These words, handwritten and scrawled across a scrap of lined notebook paper, have sat tucked away and unread in one of those old magazines on my bookshelf for years now. Tear drops had stained the page, and certain words written in the black ink had been diluted and run into others. Crying over writing something like this... What a childish way to think of things, what selfish words of me to write... but I guess maternity hadn't come full circle at that point, so I can justify my behavior just a little bit. I can't possibly blame everything on Takumi, because that'd be just as bad if he blamed me for being the pregnant one. But he never did that- not long term, at least. Sure, maybe in outbursts of anger or when we fought those scattered times, he'd let his temper loose; but never without provocation from myself.
At the time that I had written that, I was merely twenty years old and just about four months pregnant. It's not that I don't remember what a drama queen I used to be, I just like to pretend it never happened. That way, I could deny that I ever behaved in such a manner to my children, playing the role of a perfect maternal figure flawlessly.
Much time has passed since then. I've given birth to the baby that had brought Takumi and I together... Ichinose Ren. A boy named for a flower in our lives that wilted from this world far too soon, and a natural born guitarist, taking after his namesake in the way that had made him so famous.
He takes after Takumi so much, in the way he speaks and his demeanor overall. It's almost depressing, because just like his father, he shows little affection towards many people- including myself. I feel less and less like his mother every day, because he rarely ever listens to what I have to say. I think more than that, I feel guilty whenever he looks to me for an answer to his constant array of questions:
Why isn't Tou-sama home more often?
Why do you frown so much, Kaa-sama?
Why is my name Ren?
'Oh, he's just a little boy,' I try and tell myself... But he's got the mentality of an adult man. This can't just be the curiosity of a child. And I tell myself that because of the look in his eyes when he asks me these questions- he's thought them out well, pondered on them, and probably even asked his father or others of our close friends before confronting me. It seems like an awful lot for a boy of five years to comprehend and accomplish, but I could put nothing past him. He was, after all, the son and offspring of world-renowned musician, Ichinose Takumi. And though I never knew my husband as I child, the stories I had heard from Reira, and even some from Ren before his untimely passing, gave me fairly clear pictures of my husband as a young boy.

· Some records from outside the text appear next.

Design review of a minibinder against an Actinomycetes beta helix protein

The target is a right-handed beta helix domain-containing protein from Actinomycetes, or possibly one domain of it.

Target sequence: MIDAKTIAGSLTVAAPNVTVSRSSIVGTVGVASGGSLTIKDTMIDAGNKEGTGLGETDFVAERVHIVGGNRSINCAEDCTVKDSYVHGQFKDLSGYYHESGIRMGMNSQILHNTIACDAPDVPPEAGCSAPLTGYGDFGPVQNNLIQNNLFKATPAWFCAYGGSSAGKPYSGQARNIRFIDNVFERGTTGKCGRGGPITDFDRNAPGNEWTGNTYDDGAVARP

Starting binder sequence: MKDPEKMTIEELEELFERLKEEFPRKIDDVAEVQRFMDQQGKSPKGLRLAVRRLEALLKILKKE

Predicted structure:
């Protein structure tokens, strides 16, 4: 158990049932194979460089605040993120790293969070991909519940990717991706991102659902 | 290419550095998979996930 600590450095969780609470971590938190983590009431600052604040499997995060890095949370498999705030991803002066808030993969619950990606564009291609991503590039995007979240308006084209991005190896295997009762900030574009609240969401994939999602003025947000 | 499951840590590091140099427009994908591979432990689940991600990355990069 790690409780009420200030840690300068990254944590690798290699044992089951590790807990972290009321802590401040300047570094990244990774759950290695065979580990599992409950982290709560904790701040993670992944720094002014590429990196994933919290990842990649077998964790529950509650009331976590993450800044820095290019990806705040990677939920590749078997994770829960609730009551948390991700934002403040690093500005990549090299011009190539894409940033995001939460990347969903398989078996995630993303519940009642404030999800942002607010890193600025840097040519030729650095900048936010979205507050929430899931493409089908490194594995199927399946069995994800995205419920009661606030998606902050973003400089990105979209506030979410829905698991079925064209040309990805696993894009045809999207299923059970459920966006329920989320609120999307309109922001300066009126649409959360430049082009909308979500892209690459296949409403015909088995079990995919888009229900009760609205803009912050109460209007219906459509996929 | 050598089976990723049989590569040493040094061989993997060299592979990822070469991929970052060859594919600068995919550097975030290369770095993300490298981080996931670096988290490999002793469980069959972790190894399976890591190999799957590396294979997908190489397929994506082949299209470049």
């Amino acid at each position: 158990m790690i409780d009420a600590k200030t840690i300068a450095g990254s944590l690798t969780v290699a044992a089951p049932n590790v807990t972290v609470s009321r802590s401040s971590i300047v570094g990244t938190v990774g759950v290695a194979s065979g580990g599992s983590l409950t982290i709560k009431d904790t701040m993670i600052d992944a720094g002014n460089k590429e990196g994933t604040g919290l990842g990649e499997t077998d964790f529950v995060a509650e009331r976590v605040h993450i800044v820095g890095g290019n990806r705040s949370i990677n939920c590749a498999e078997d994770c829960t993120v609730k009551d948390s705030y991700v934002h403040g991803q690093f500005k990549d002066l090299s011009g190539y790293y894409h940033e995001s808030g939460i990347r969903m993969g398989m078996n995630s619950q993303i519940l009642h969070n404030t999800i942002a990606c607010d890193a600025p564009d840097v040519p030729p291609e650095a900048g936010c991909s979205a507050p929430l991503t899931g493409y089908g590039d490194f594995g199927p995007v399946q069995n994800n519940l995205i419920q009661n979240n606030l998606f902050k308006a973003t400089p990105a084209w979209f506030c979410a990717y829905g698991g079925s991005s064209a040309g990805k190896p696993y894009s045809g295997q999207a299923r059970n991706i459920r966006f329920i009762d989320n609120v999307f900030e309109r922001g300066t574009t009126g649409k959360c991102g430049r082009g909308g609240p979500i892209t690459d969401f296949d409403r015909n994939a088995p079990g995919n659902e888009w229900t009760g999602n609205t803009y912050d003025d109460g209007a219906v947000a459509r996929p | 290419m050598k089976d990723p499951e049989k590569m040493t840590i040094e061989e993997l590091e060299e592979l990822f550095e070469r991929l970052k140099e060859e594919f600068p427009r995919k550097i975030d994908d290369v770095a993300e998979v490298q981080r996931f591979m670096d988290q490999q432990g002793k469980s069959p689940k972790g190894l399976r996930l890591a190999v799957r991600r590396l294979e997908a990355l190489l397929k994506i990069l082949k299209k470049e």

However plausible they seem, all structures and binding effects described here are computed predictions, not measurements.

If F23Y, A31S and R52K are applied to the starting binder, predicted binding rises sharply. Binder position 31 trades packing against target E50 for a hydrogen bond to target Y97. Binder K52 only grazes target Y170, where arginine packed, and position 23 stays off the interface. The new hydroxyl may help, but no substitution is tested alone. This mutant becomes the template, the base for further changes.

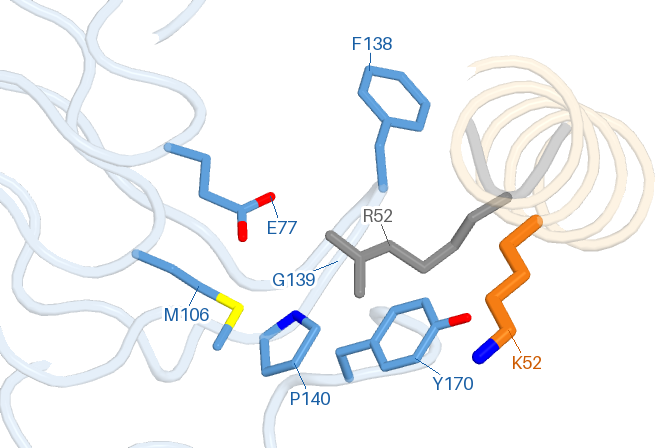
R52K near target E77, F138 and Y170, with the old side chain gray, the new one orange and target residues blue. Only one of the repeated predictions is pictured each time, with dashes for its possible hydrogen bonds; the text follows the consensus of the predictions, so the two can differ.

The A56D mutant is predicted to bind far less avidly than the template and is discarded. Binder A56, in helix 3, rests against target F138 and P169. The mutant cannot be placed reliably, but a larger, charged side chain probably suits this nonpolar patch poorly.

It seems as if he did all the growing up I waited to do until I saw his newborn baby face. I waited until I was twenty-one before I started to really act like an adult- my son did the growing up for me. I think, most of all, I feel heartbroken when I see him. Maybe it's because the marriage of his parents is a fake, a shot gun wedding that never had a real ceremony.
Or maybe it's because every time I look into his eyes, I can't tell if I'm seeing Takumi reflected in them, or Nobuo.
We opted to never check the paternity of the baby. That was one thing Takumi and I had agreed on. For the sake of our happiness, and that of the baby's, we would never truly know who was his real father. Of course, I'd always have the incessant lingering in the back of my mind, wondering, 'what if?'
But I had to remind myself: if I had chosen Nobuo, I would have chosen Nobuo. I think the choice I made happened for a reason. Actually, I made that choice simply because it was what I wanted. After all, I'm a grown woman now; I can't keep blaming the demon lord for the problems I cause myself.
I'm twenty-six years old. An adult. A mother. I'm married. I have a home to take care of. I have a husband. And a young child. As fragmented as it seems, all the components are there... like Takumi said when we made the decision to marry, love is supposed to come with time, right? Even if that time hadn't come just yet, even if there was still distance barring each of us from the others, we were a family.
And when you're a mother, family always has to come first.